Sur le plan politique, plusieurs personnalités de gauche ont exprimé leur indignation face à la déclaration de Maxime Saada. Olivier Faure, premier secrétaire du Parti socialiste, a dénoncé : « L’extrême droite n’a jamais aimé la liberté, ni la création, ni le service public. » Il a ajouté : « Bienvenue dans un monde où seul l’argent dicte la pensée. »
La députée LFI Clémence Guetté a plaidé pour le démantèlement de « l’empire médiatique Bolloré », comme le prévoit son parti dans son programme présidentiel. Elle a déclaré : « Après la télévision, la radio, la presse écrite et l’édition, Bolloré s’attaque à la liberté du cinéma. »
### La « dimension politique » du groupe Bolloré
D’autres personnalités, comme le député Renaissance Sylvain Maillard, ont défendu la position de Maxime Saada. Il a déclaré sur France 2 : « Je n’ai jamais entendu Canal+ être accusé de ne pas assumer une diversité dans les films qu’il coproduit. » Il a encouragé les signataires de la tribune à se concentrer sur leur art et non à faire de la politique.

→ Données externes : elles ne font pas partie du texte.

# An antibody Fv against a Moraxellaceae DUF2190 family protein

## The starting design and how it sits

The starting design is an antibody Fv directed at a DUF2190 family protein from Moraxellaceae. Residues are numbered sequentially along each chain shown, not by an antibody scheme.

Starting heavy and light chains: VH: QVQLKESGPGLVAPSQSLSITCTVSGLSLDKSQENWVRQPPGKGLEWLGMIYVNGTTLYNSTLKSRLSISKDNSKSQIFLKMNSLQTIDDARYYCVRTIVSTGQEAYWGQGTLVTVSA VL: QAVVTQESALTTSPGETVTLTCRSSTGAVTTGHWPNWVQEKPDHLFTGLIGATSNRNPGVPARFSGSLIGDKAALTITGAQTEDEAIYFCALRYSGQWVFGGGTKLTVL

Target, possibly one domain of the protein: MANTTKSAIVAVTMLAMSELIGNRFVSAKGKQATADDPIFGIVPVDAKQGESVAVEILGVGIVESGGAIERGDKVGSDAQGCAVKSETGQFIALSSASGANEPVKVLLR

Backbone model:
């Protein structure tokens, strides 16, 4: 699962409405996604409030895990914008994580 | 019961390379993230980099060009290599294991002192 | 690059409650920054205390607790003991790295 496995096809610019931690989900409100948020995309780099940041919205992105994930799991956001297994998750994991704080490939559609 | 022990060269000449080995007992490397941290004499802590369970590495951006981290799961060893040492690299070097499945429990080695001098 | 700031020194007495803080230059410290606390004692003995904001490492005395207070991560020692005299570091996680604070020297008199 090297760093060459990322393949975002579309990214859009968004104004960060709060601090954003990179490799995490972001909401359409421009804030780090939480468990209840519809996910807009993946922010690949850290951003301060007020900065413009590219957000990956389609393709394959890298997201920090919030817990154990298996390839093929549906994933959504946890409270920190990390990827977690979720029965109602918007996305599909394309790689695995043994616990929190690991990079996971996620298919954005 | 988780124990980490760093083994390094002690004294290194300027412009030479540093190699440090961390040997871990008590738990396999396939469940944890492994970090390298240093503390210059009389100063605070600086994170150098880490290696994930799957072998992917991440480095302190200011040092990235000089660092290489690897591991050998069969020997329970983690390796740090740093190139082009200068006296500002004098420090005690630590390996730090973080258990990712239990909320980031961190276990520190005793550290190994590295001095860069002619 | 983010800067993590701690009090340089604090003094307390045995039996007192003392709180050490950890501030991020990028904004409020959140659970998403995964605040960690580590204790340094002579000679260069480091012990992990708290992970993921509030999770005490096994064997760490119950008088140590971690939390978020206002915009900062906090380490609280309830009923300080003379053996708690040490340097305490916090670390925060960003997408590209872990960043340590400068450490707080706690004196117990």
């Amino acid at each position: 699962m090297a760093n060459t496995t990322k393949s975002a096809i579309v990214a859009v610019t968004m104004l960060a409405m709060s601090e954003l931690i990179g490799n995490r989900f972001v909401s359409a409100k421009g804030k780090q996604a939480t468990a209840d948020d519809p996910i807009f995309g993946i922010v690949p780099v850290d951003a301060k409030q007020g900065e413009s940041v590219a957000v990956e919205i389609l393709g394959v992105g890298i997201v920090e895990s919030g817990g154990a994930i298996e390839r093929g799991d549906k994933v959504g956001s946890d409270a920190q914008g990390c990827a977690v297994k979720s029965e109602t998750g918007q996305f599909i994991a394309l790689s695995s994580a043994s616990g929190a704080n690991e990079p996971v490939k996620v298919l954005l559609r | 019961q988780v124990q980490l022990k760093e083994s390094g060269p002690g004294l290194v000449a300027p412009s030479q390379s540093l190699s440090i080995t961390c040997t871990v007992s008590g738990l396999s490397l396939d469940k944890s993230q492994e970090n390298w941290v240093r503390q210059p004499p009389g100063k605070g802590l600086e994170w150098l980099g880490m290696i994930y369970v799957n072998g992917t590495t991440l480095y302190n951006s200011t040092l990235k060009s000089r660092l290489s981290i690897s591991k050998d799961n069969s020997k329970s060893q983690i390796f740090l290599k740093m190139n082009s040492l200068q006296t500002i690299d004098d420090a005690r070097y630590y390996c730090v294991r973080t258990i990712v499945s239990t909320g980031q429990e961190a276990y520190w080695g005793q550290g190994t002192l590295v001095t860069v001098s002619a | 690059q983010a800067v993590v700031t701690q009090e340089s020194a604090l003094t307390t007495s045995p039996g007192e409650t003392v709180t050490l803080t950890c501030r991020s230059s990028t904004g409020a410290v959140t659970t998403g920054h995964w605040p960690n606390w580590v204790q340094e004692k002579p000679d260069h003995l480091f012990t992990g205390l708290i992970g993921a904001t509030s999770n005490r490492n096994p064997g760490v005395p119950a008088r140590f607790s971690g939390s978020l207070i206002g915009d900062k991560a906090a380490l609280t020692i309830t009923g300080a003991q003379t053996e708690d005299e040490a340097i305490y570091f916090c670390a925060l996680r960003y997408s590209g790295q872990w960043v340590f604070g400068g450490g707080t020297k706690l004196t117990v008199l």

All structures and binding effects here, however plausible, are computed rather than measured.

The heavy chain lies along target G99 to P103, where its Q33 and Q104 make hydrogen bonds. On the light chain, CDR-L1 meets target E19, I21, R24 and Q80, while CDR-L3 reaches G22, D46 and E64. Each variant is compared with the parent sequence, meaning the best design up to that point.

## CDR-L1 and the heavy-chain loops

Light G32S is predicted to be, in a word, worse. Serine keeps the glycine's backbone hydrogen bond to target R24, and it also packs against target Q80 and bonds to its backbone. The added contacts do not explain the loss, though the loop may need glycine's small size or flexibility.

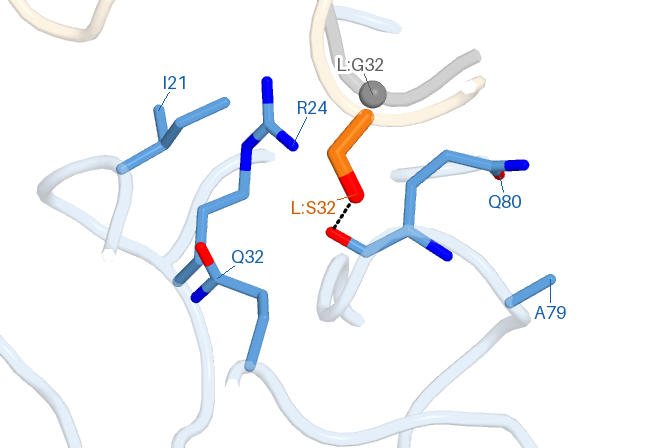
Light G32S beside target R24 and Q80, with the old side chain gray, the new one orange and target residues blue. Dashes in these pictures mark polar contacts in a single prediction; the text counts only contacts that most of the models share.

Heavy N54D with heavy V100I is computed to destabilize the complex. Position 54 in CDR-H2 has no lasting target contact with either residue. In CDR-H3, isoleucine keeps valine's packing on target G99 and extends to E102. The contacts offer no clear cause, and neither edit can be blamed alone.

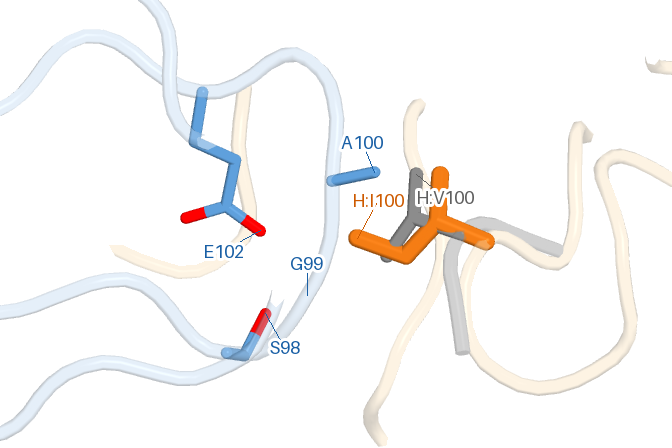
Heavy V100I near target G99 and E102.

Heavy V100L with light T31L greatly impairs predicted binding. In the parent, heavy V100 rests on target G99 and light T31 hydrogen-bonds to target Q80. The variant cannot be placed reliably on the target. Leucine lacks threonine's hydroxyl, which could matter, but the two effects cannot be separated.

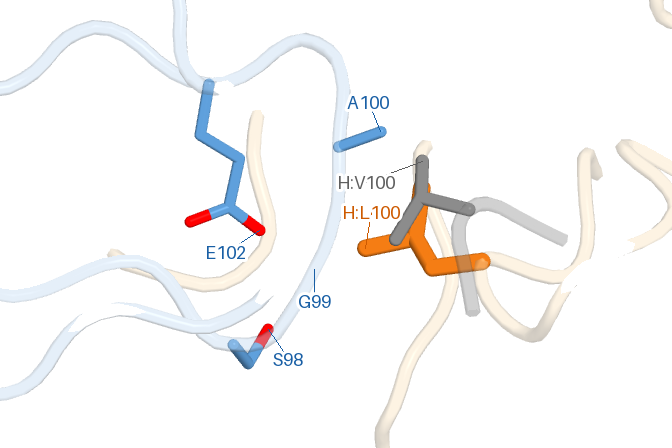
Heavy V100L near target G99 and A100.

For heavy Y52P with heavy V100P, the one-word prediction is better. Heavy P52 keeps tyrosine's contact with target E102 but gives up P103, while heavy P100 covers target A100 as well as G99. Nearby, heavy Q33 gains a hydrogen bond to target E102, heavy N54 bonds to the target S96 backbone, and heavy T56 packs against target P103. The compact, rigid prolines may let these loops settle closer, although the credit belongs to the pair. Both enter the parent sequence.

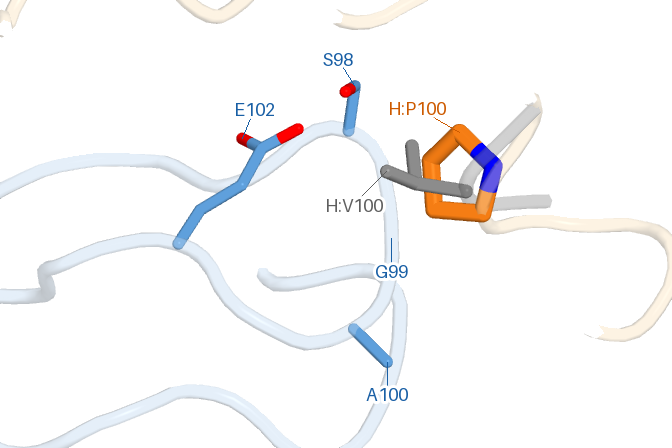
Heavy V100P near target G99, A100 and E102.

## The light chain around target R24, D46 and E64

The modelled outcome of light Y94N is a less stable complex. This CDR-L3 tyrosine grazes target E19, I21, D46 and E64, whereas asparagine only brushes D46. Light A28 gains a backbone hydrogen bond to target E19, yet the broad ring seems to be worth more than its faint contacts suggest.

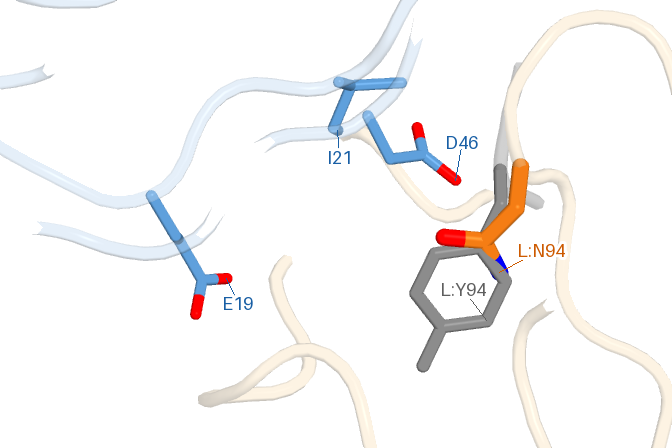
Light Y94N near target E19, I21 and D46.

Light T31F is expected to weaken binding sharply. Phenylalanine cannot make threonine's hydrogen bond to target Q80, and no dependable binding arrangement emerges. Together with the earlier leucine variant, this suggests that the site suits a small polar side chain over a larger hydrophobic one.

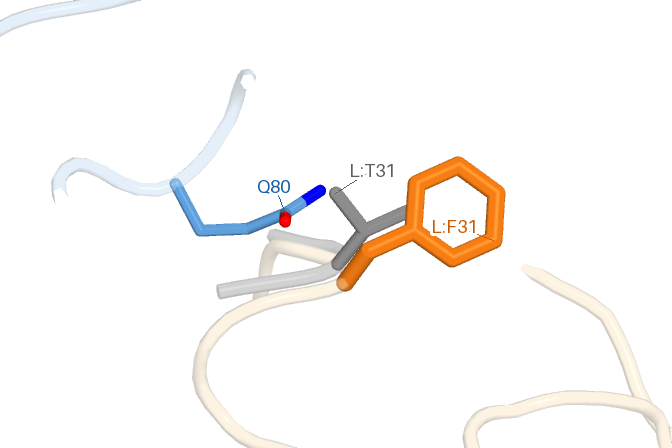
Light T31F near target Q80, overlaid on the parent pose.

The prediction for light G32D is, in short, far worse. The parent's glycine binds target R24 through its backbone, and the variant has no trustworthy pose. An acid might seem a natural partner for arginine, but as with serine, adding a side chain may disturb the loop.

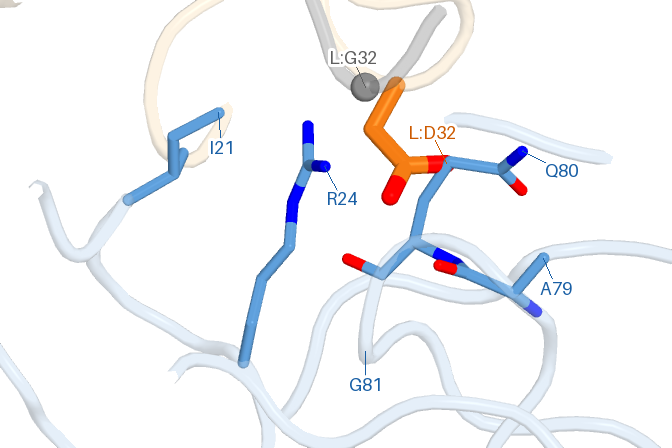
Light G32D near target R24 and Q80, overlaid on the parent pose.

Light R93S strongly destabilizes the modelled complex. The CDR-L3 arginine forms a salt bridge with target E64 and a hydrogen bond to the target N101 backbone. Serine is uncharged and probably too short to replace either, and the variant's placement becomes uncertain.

Jusqu’à la réponse de Maxime Saada, la tribune n’avait pas suscité beaucoup d’écho à Cannes. Arthur Harari, cinéaste et signataire de la tribune dont le film *L’Inconnue* est en compétition cette année, a précisé qu’il ne s’agissait pas d’une critique des équipes de Canal, mais d’un « questionnement sur la dimension politique du groupe Bolloré. »
Un autre réalisateur signataire de la tribune est attendu en compétition mercredi. Emmanuel Marre y présentera son film *Notre Salut* avec Swann Arlaud, également signataire, qui raconte l’histoire d’un petit fonctionnaire cherchant sa place dans les rouages du régime de Vichy.